The toolmaker has several choices in forming or shaping mold cavities. Usually a combination of methods is used to produce a finished shape. The typical methods are:
- Conventional Machining
- Computer Numerical Control (CNC )
- Electrical Discharge Machining (EDM)
This involves the production of cavities and cores by a machinist using the engine lathe, milling machine, drill press, and grinders.
Computer Numerical Control (CNC):
A computer programmed and controlled machine tool is used to drive tool motion to produce the desired cavity or core shape.
Electrical Discharge Machining (EDM):
Controlled electrical sparks, from an electrode machined to the desired shape, are used to erode a matching shape into the mold cavity or core steel.

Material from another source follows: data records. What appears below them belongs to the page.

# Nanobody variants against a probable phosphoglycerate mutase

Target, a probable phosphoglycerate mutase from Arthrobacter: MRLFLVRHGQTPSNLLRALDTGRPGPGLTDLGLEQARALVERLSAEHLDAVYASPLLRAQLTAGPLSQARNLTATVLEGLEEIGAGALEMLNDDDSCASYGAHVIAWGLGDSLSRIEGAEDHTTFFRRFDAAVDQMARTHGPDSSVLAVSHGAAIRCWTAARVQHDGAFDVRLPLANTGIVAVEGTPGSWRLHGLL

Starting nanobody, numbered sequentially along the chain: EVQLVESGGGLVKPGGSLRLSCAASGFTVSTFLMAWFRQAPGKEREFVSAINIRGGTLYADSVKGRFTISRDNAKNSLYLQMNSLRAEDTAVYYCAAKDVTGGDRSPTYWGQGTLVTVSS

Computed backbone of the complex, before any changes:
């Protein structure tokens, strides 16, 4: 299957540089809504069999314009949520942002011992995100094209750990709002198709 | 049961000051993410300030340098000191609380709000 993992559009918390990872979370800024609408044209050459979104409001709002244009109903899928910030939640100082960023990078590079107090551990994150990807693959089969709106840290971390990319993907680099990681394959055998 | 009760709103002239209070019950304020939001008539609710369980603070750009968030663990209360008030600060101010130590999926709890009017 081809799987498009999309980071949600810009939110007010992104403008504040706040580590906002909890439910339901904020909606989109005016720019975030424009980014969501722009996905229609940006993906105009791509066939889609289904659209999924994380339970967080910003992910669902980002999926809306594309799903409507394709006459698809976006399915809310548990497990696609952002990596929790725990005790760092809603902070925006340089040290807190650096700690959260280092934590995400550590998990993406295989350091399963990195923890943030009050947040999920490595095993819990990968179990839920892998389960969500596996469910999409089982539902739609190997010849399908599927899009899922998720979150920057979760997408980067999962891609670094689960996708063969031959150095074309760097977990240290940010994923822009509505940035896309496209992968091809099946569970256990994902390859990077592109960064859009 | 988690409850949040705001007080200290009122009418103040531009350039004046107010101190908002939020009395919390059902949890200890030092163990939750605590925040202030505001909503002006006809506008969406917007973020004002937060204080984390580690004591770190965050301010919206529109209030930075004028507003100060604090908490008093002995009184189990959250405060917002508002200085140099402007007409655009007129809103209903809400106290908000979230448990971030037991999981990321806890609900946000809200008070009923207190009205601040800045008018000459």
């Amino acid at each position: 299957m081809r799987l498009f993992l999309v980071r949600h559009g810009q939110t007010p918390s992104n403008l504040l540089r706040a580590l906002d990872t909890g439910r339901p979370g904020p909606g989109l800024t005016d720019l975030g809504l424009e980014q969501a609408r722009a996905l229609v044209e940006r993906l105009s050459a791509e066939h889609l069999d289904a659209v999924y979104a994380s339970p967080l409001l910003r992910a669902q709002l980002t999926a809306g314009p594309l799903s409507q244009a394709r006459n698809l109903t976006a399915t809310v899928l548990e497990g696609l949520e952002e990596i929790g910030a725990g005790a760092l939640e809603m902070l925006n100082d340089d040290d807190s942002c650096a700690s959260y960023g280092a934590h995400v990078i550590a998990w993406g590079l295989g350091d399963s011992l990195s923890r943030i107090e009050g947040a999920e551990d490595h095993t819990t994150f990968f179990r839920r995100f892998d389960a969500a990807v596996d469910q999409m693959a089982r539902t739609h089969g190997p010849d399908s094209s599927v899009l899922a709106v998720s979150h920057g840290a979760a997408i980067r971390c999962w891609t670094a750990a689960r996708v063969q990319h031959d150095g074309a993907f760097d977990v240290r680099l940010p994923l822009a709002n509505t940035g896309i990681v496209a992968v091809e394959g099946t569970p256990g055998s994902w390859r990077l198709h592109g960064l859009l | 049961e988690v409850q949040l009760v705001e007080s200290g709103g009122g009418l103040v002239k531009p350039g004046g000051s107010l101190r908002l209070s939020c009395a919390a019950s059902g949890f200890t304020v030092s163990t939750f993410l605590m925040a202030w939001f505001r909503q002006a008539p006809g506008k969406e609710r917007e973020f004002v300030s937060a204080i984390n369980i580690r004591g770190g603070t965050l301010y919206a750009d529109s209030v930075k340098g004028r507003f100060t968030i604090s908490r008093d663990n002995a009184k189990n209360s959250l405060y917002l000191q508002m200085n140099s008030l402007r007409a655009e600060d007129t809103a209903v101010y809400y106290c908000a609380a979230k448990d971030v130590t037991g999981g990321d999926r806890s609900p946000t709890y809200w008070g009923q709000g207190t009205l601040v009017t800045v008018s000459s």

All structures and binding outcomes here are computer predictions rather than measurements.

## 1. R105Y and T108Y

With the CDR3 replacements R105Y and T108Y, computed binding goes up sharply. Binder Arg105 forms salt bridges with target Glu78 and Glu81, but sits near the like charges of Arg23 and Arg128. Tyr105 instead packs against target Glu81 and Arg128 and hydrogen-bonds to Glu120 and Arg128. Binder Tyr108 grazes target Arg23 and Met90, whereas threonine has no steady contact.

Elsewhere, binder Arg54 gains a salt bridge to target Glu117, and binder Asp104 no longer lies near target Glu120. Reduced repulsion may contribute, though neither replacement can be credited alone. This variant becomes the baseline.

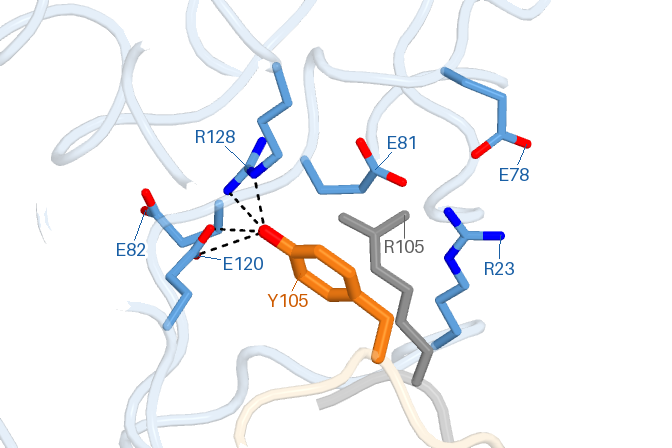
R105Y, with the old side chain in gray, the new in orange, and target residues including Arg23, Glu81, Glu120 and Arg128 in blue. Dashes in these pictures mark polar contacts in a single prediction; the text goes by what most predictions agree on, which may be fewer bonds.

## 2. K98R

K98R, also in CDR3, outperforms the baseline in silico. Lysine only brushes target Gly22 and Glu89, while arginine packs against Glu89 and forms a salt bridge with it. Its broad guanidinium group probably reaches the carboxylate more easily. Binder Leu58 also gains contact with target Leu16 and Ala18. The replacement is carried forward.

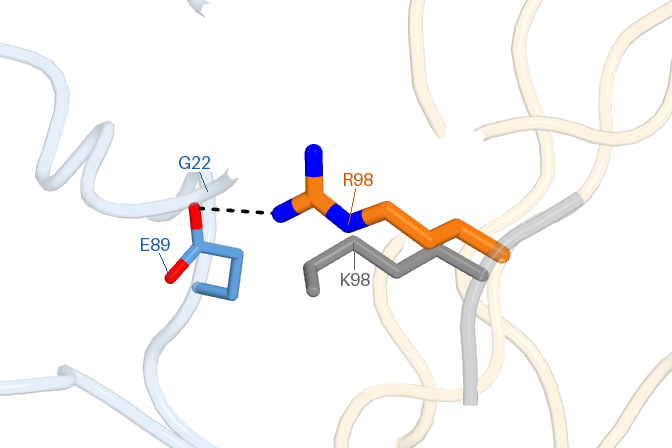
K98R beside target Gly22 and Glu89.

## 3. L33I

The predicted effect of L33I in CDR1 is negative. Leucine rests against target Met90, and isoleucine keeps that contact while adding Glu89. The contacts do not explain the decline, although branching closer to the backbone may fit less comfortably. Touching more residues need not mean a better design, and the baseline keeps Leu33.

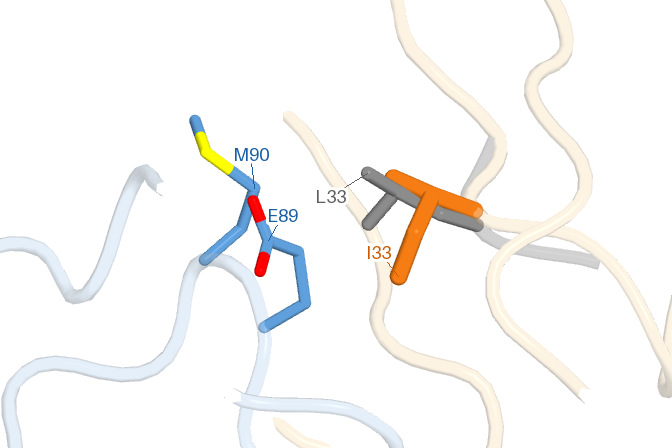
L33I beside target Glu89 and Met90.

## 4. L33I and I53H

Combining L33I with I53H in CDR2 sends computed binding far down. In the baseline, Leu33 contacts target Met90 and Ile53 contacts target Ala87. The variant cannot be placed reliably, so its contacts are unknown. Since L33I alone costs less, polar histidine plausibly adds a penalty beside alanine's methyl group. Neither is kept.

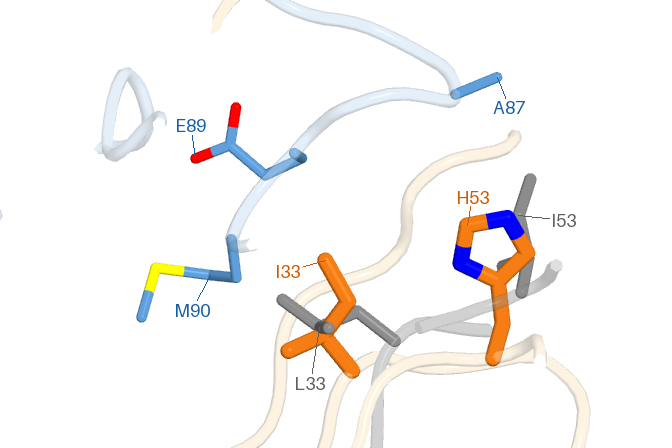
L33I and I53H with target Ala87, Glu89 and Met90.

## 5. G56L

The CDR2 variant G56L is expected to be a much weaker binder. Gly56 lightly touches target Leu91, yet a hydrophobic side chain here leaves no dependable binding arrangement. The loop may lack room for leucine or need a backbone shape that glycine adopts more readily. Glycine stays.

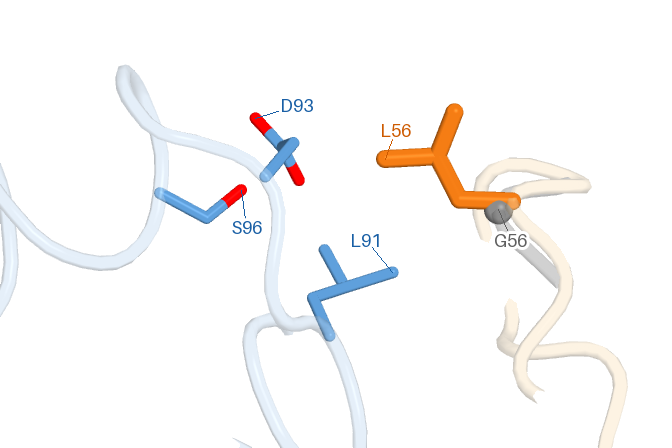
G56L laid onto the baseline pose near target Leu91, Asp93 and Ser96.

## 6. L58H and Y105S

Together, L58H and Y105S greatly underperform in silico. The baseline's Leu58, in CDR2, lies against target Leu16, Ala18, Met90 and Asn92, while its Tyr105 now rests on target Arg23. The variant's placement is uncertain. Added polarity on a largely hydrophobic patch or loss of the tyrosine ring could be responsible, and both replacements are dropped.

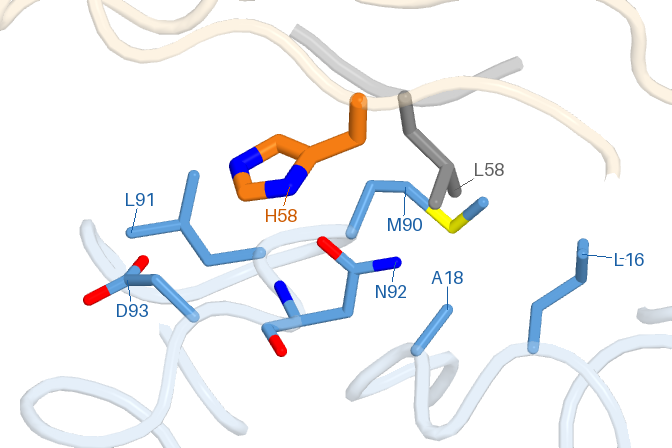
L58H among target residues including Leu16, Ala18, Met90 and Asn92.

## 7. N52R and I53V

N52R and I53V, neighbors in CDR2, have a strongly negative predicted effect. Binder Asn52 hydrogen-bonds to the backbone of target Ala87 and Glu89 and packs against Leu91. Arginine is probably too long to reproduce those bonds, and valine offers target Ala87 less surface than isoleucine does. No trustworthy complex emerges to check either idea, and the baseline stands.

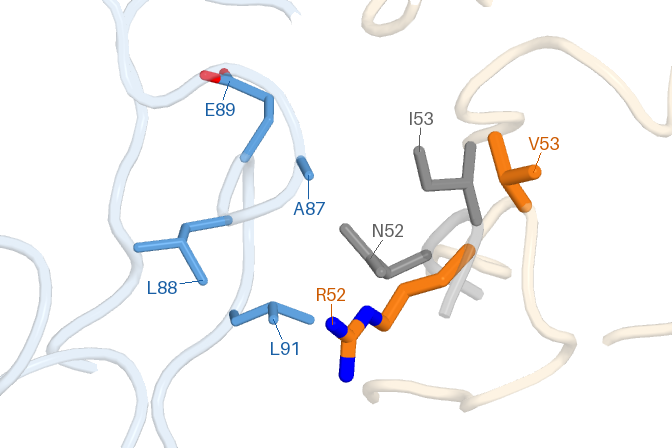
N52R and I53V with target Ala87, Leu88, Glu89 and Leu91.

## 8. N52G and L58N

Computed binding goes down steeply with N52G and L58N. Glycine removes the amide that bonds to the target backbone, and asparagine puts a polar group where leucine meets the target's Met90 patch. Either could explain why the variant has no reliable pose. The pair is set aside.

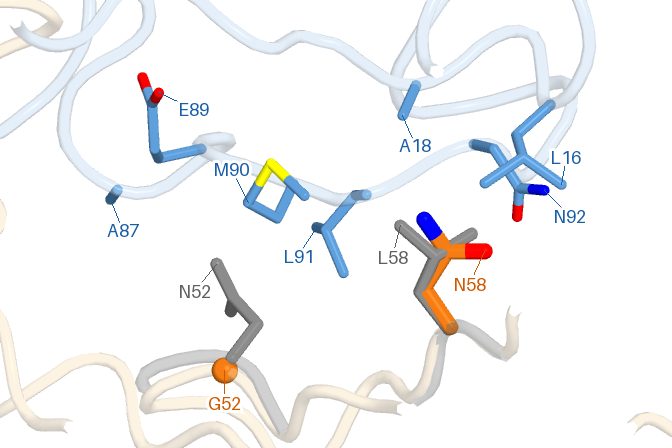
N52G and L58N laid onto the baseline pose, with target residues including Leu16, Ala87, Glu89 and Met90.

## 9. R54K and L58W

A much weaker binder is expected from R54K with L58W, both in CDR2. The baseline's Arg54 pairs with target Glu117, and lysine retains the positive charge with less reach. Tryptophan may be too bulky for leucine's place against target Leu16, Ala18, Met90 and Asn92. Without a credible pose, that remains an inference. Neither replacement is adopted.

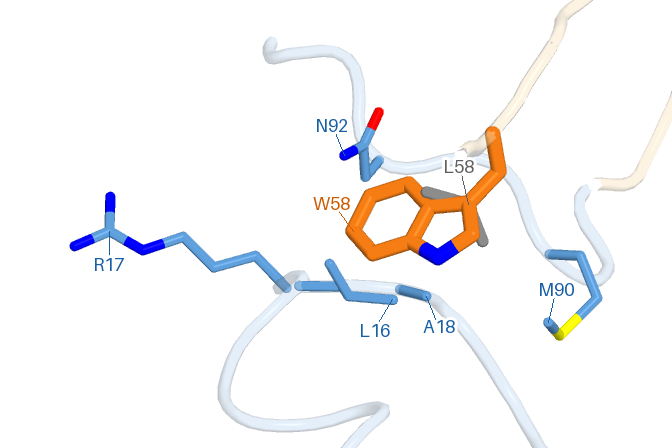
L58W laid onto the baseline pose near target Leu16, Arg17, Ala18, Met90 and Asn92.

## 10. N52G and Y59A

The electrode is typically graphite, while the mold steel part is typically submerged in a dielectric fluid.
Hobbing produces a cavity by forcing a hard and polished hob, made in the shape of the molded part, into the mold cavity material. This process eliminates a lot of machining and produces identical, multiple cavities, with a highly polished surface.
A variety of casting methods have been developed to produce cavities or cores.
This method is used to produce cavities or cores where accurate surface reproduction is needed such as a wood or leather grain effect.
Cavities and cores can also be made by casting materials such as beryllium copper. The molten alloy can be poured over a hard, polished master, and pressure applied until the metal cools to the desired shape.